[Cryptography] I don't get it.

ianG iang at iang.org
Wed Apr 16 17:39:29 EDT 2014


On 16/04/2014 19:59 pm, Jerry Leichter wrote:
> On Apr 16, 2014, at 6:30 AM, ianG <iang at iang.org> wrote:
>> I'm not sure about this sudden explosion of angst that people are
>> feeling.  The Heartbleed event has been waiting for a long time.  The
>> code is very complex, the dev team is under-funded and overwhelmed, the
>> design is atrocious, the user-base is unhelpful, the apps are a lazy
>> mess, the security model is a vestigial facade and the critics have no
>> mercy.
> Come on, iang, don't hold back - tell use what your really think!  :-)


Oh, wait till you get me started on Bitcoin :)

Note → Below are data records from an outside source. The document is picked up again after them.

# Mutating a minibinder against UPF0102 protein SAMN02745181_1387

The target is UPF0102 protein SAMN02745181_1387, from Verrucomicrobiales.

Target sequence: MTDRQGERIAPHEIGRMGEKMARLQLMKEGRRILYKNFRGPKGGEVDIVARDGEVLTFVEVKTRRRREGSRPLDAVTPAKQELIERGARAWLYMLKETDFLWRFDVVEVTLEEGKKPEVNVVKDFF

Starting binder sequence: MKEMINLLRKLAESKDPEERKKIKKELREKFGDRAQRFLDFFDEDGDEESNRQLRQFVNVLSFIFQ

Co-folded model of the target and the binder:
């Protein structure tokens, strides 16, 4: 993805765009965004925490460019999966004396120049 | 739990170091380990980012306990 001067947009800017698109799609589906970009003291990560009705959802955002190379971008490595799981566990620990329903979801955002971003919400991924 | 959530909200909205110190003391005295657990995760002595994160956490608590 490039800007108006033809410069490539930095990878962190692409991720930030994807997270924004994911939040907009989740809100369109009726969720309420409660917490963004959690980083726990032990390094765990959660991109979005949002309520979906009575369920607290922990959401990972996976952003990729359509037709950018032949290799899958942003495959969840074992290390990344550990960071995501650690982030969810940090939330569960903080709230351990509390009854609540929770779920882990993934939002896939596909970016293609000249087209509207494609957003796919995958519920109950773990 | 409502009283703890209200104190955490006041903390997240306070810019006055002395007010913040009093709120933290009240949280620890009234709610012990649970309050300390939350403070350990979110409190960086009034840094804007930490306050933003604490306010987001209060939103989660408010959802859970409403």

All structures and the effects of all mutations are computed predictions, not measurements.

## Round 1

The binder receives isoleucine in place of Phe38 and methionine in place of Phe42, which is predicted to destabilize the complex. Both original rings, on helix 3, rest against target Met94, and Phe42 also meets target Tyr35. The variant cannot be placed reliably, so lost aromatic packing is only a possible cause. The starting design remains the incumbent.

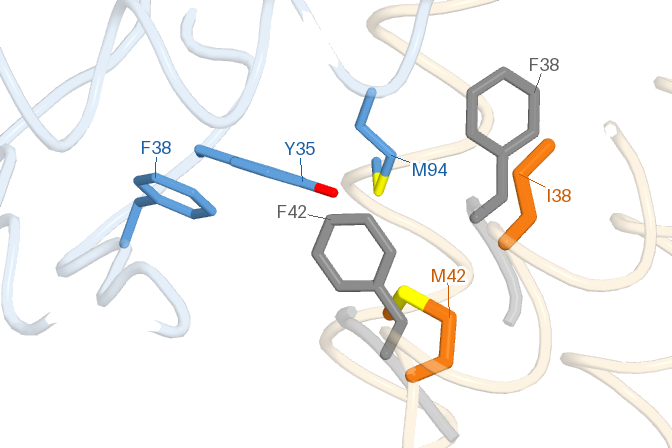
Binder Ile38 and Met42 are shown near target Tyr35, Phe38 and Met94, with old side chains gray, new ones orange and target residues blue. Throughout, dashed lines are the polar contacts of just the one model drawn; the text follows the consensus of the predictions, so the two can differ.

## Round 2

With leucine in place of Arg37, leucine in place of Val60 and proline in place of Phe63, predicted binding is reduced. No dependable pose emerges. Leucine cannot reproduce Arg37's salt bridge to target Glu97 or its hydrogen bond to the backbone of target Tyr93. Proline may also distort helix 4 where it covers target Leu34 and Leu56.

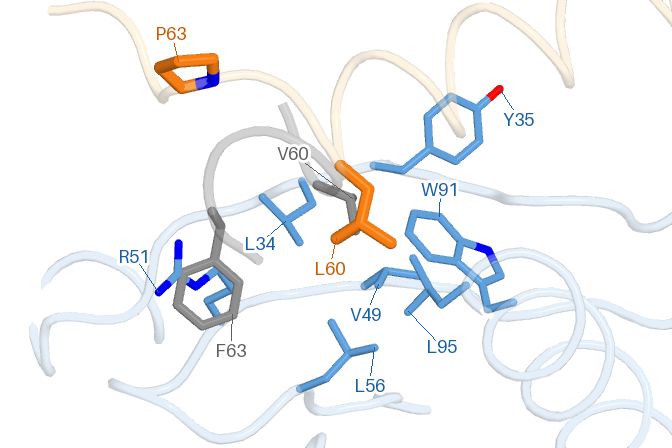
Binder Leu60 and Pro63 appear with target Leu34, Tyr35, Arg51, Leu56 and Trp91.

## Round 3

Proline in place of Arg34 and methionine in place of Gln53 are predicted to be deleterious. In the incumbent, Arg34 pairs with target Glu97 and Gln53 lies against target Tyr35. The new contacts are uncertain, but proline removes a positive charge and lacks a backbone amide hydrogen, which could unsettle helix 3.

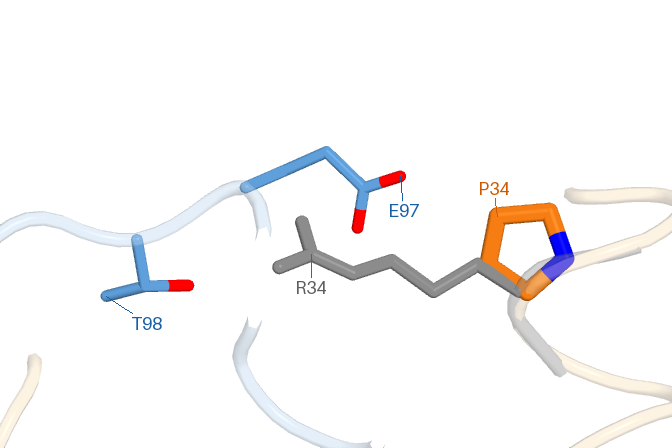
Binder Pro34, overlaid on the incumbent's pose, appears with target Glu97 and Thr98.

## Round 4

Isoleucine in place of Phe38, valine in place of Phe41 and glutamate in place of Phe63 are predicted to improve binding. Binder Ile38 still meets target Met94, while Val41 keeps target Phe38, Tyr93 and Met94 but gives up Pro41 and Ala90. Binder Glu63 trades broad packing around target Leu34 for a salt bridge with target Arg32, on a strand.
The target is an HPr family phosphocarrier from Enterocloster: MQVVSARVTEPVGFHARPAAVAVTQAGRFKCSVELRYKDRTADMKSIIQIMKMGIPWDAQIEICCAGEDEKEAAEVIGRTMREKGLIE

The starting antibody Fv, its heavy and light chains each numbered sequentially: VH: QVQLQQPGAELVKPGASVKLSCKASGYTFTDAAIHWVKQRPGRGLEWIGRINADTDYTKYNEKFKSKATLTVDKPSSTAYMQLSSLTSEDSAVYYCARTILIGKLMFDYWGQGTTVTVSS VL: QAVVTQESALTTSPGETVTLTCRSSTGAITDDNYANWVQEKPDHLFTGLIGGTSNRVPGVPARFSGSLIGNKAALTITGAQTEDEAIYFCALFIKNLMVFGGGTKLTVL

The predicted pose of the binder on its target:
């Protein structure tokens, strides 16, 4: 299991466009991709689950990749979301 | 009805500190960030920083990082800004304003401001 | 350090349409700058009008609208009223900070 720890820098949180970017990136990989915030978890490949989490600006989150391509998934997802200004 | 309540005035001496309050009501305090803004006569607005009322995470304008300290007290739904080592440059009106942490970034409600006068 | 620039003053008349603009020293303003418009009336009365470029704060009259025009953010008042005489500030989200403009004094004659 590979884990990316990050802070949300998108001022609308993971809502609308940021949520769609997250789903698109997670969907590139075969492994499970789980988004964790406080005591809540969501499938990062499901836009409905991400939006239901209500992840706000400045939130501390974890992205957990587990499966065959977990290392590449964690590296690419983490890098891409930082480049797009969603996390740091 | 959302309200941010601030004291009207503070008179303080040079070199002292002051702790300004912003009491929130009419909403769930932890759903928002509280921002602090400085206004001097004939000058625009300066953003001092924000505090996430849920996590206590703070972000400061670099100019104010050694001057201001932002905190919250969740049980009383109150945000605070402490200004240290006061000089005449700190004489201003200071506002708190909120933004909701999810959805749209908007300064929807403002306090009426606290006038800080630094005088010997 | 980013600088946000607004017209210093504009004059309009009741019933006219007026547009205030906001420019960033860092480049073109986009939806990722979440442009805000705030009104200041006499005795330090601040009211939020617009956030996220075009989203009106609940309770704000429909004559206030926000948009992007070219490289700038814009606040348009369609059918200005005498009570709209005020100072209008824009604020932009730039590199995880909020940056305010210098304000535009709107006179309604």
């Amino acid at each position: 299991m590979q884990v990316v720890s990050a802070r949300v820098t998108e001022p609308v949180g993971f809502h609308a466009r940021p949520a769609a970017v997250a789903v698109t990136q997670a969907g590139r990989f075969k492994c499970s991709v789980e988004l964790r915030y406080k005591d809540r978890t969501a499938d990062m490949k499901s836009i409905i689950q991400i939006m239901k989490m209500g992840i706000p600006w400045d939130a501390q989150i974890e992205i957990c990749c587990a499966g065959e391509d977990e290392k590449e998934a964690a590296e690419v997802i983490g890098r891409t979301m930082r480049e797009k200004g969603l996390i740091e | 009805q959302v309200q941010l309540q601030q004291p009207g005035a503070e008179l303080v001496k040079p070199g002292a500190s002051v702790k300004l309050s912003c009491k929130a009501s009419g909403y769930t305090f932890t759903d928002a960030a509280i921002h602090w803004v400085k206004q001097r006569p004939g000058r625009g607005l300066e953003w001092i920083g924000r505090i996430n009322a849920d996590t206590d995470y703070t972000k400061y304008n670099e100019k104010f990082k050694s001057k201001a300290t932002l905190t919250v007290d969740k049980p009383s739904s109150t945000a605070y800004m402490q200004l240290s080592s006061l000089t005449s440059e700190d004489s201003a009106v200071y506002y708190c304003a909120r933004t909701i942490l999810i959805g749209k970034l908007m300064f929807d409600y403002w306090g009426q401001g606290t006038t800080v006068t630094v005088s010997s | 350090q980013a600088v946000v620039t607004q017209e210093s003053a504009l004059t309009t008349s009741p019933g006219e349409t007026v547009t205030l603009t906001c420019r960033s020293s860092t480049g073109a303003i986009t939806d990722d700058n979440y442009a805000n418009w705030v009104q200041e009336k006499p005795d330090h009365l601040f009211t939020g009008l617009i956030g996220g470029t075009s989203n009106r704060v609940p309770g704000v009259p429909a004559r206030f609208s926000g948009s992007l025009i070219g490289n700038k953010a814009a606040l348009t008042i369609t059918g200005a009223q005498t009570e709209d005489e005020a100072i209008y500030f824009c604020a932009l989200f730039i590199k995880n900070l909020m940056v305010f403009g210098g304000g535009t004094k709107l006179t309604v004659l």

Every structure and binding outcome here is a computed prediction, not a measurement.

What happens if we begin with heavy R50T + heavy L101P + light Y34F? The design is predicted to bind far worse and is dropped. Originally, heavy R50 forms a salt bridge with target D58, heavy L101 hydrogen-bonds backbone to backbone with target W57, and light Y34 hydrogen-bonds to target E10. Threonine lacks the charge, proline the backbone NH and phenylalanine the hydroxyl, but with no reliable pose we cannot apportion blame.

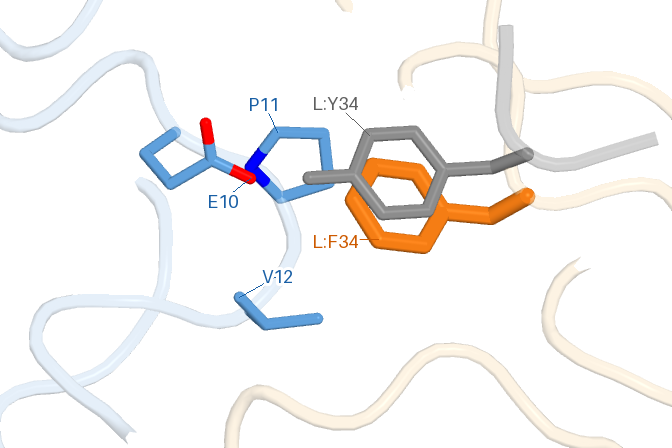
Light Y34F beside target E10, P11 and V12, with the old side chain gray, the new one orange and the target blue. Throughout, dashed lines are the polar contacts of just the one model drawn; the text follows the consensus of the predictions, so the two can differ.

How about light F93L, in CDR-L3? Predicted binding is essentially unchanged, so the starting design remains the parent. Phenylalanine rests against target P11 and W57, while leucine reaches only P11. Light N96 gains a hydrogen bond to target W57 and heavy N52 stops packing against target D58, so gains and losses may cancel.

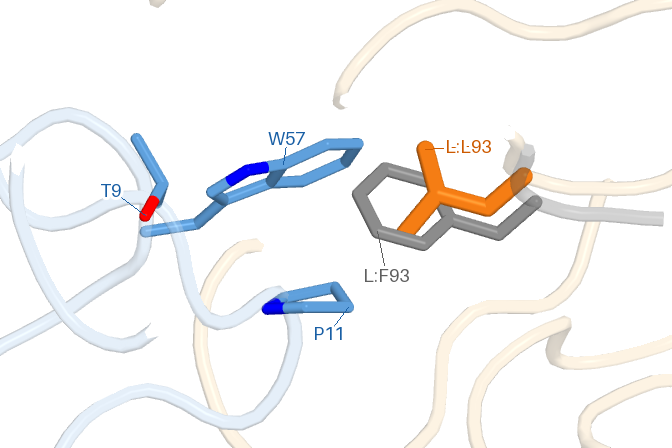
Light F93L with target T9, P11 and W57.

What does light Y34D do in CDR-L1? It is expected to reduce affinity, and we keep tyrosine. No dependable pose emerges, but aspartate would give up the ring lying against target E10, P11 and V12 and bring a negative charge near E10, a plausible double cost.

>> Why hasn't it happened more times, is my question...  This is why I
>> track real events, because I can't believe they've been so lucky with
>> such a bad situation.  There has to be other things going on, and to
>> find them we need real science (is my guess).
> 
> Most of civilization is based on things that work by what appears to be blind luck.  There are some crazy estimates of how often airline pilots make mistakes - in the several times and hour range.  Almost all the mistakes have no effect because the systems are robust in immense numbers of ways.  Some of that is design; some of it is evolution:  Systems that aren't robust run into system-killer failures and disappear.
> 
> A look at the log files of any computer system out there will show you warnings and error messages and other kinds of flags of potential problems galore.  No one looks at them; no one cares.  The successful systems manage to proceed.  (Many, many years ago I wrote a note to RISKS contrasting the MS/DOS and Unix boot sequences.  Both had a crap-load of impossible-to-understand settings and tweaks, but one thing you could say about MS/DOS:  If you set things wrong, it always somehow managed to fall back to defaults that allowed it to boot.  In contrast, rendering a Unix system unbootable was trivial.)
> 
> Software in general is notoriously fragile.  Crypto software takes that fragility to an extreme, all the way from the algorithms themselves (though it now seems some of our standard algorithms are particularly fragile as the result of, err, enemy action) to the implementations to the procedures surrounding those implementations.
> 
> There are bits and pieces of work scattered around on the topic of "robust cryptography", but as a field of study or a well-understood group of practices, that doesn't really exist. We need it.  Badly.


Good description.  In SSL, we kind of got by in spite of bad practices.
 No such luck in Bitcoin, oh boy.  There, the results are as predicted
by the practices.  Why?  Why is it so?